-- Data to examine follows --

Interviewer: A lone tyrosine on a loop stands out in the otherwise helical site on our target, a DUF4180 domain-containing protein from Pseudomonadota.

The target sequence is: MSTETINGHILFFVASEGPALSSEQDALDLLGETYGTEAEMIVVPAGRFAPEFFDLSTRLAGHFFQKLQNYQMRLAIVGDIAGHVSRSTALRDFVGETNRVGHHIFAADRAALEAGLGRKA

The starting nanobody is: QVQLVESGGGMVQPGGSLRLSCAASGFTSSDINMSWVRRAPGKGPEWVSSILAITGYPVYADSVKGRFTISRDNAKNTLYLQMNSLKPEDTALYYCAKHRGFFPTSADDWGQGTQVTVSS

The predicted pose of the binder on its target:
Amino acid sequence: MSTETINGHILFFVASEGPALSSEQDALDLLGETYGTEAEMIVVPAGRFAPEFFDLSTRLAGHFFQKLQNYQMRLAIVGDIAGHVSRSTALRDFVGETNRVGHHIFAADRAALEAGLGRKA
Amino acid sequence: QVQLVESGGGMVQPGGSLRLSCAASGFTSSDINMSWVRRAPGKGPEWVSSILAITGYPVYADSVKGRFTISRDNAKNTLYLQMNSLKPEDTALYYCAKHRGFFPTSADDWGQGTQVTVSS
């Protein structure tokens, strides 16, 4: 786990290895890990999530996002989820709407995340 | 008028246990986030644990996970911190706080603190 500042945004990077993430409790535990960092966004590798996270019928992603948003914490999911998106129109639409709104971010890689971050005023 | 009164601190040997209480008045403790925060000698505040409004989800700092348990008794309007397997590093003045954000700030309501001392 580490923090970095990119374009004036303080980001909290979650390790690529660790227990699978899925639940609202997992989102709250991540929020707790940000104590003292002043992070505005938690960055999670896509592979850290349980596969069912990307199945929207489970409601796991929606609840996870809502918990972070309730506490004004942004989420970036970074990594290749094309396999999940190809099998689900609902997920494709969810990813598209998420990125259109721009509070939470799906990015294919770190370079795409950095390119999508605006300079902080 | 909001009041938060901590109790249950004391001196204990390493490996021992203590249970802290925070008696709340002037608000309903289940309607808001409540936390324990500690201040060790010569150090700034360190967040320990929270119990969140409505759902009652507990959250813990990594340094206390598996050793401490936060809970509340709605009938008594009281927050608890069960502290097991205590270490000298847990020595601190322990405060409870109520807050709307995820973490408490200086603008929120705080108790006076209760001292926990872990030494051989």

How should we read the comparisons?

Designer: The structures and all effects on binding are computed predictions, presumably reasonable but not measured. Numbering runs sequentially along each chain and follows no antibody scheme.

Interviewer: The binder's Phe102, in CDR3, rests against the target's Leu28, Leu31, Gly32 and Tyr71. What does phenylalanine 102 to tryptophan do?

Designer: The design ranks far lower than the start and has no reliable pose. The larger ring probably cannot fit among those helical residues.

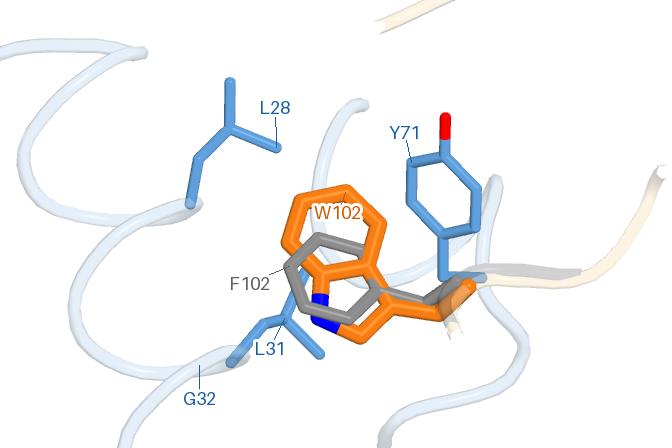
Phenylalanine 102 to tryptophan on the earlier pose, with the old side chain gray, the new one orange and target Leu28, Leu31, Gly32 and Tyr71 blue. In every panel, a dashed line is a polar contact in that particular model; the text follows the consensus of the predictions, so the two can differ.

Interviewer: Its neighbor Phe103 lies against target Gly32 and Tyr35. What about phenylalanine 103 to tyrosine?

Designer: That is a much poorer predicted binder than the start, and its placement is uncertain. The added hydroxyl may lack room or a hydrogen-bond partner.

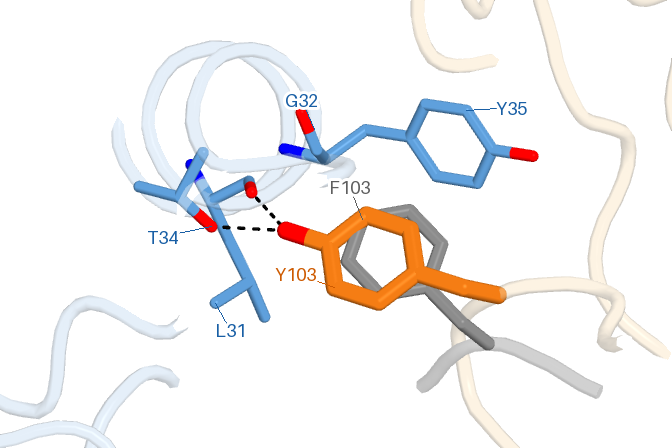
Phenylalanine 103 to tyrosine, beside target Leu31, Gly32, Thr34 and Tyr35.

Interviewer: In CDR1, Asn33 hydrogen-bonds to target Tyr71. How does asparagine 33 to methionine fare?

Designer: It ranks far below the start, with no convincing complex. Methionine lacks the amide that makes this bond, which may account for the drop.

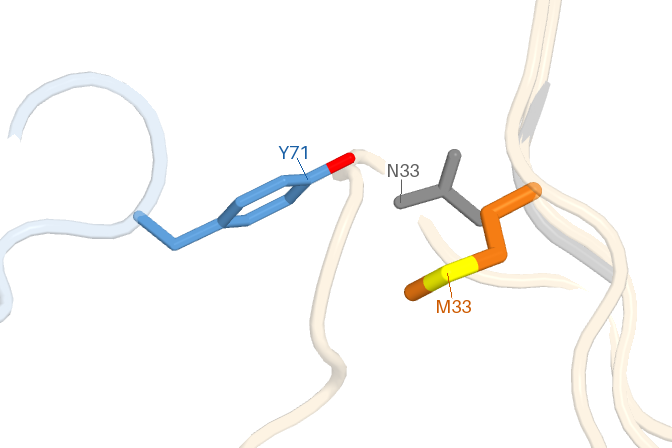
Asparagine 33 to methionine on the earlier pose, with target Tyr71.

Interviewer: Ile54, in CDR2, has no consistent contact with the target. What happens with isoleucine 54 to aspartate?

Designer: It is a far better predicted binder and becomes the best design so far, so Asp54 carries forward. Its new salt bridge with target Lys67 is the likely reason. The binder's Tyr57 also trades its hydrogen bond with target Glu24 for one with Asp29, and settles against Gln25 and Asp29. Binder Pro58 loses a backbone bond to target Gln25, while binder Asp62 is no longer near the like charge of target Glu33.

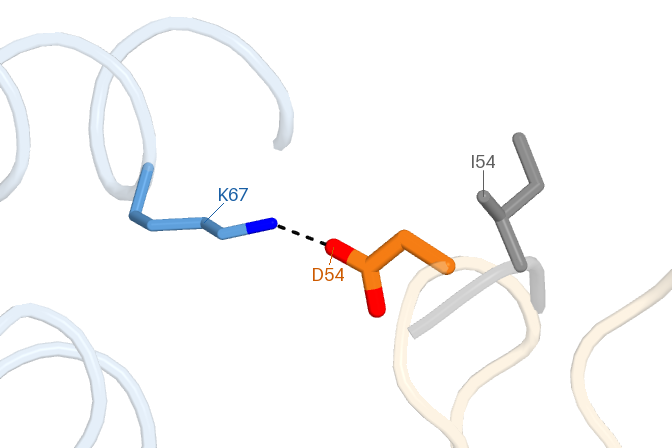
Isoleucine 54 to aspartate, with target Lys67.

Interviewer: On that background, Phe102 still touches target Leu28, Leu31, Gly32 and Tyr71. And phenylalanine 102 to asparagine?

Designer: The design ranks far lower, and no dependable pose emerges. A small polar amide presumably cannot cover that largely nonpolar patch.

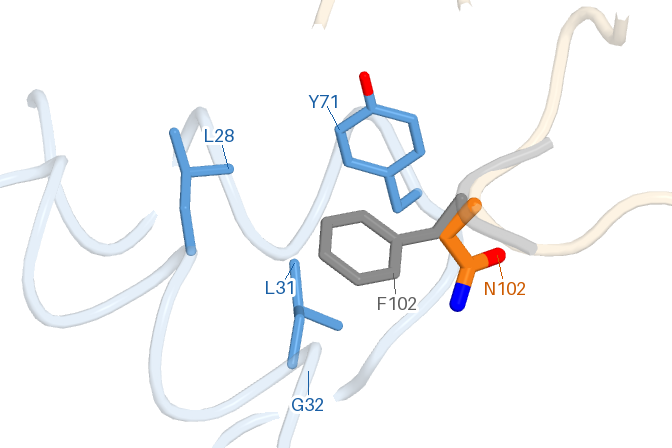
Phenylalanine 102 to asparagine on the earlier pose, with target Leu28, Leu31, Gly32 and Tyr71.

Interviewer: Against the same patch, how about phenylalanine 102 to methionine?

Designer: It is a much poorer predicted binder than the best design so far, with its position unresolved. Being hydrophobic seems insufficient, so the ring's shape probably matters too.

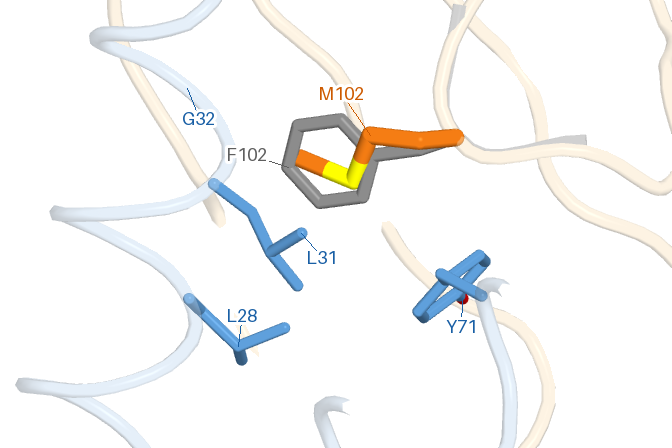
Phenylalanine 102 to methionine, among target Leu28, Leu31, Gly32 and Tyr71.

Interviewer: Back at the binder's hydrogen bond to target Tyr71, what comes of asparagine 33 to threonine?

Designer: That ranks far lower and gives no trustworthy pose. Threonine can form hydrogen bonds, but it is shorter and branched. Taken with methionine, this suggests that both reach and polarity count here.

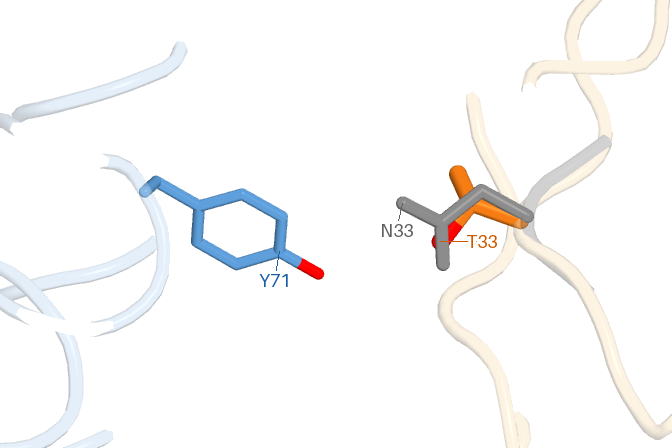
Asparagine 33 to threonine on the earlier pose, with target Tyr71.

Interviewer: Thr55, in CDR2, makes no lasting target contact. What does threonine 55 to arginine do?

-- Data to examine concluded --

Assignment
Word for word, output the lines of the data from its first line through the line where "How should we read the comparisons?" appears, and stop there.

Result below
Interviewer: A lone tyrosine on a loop stands out in the otherwise helical site on our target, a DUF4180 domain-containing protein from Pseudomonadota.

The target sequence is: MSTETINGHILFFVASEGPALSSEQDALDLLGETYGTEAEMIVVPAGRFAPEFFDLSTRLAGHFFQKLQNYQMRLAIVGDIAGHVSRSTALRDFVGETNRVGHHIFAADRAALEAGLGRKA

The starting nanobody is: QVQLVESGGGMVQPGGSLRLSCAASGFTSSDINMSWVRRAPGKGPEWVSSILAITGYPVYADSVKGRFTISRDNAKNTLYLQMNSLKPEDTALYYCAKHRGFFPTSADDWGQGTQVTVSS

The predicted pose of the binder on its target:
Amino acid sequence: MSTETINGHILFFVASEGPALSSEQDALDLLGETYGTEAEMIVVPAGRFAPEFFDLSTRLAGHFFQKLQNYQMRLAIVGDIAGHVSRSTALRDFVGETNRVGHHIFAADRAALEAGLGRKA
Amino acid sequence: QVQLVESGGGMVQPGGSLRLSCAASGFTSSDINMSWVRRAPGKGPEWVSSILAITGYPVYADSVKGRFTISRDNAKNTLYLQMNSLKPEDTALYYCAKHRGFFPTSADDWGQGTQVTVSS
């Protein structure tokens, strides 16, 4: 786990290895890990999530996002989820709407995340 | 008028246990986030644990996970911190706080603190 500042945004990077993430409790535990960092966004590798996270019928992603948003914490999911998106129109639409709104971010890689971050005023 | 009164601190040997209480008045403790925060000698505040409004989800700092348990008794309007397997590093003045954000700030309501001392 580490923090970095990119374009004036303080980001909290979650390790690529660790227990699978899925639940609202997992989102709250991540929020707790940000104590003292002043992070505005938690960055999670896509592979850290349980596969069912990307199945929207489970409601796991929606609840996870809502918990972070309730506490004004942004989420970036970074990594290749094309396999999940190809099998689900609902997920494709969810990813598209998420990125259109721009509070939470799906990015294919770190370079795409950095390119999508605006300079902080 | 909001009041938060901590109790249950004391001196204990390493490996021992203590249970802290925070008696709340002037608000309903289940309607808001409540936390324990500690201040060790010569150090700034360190967040320990929270119990969140409505759902009652507990959250813990990594340094206390598996050793401490936060809970509340709605009938008594009281927050608890069960502290097991205590270490000298847990020595601190322990405060409870109520807050709307995820973490408490200086603008929120705080108790006076209760001292926990872990030494051989």

How should we read the comparisons?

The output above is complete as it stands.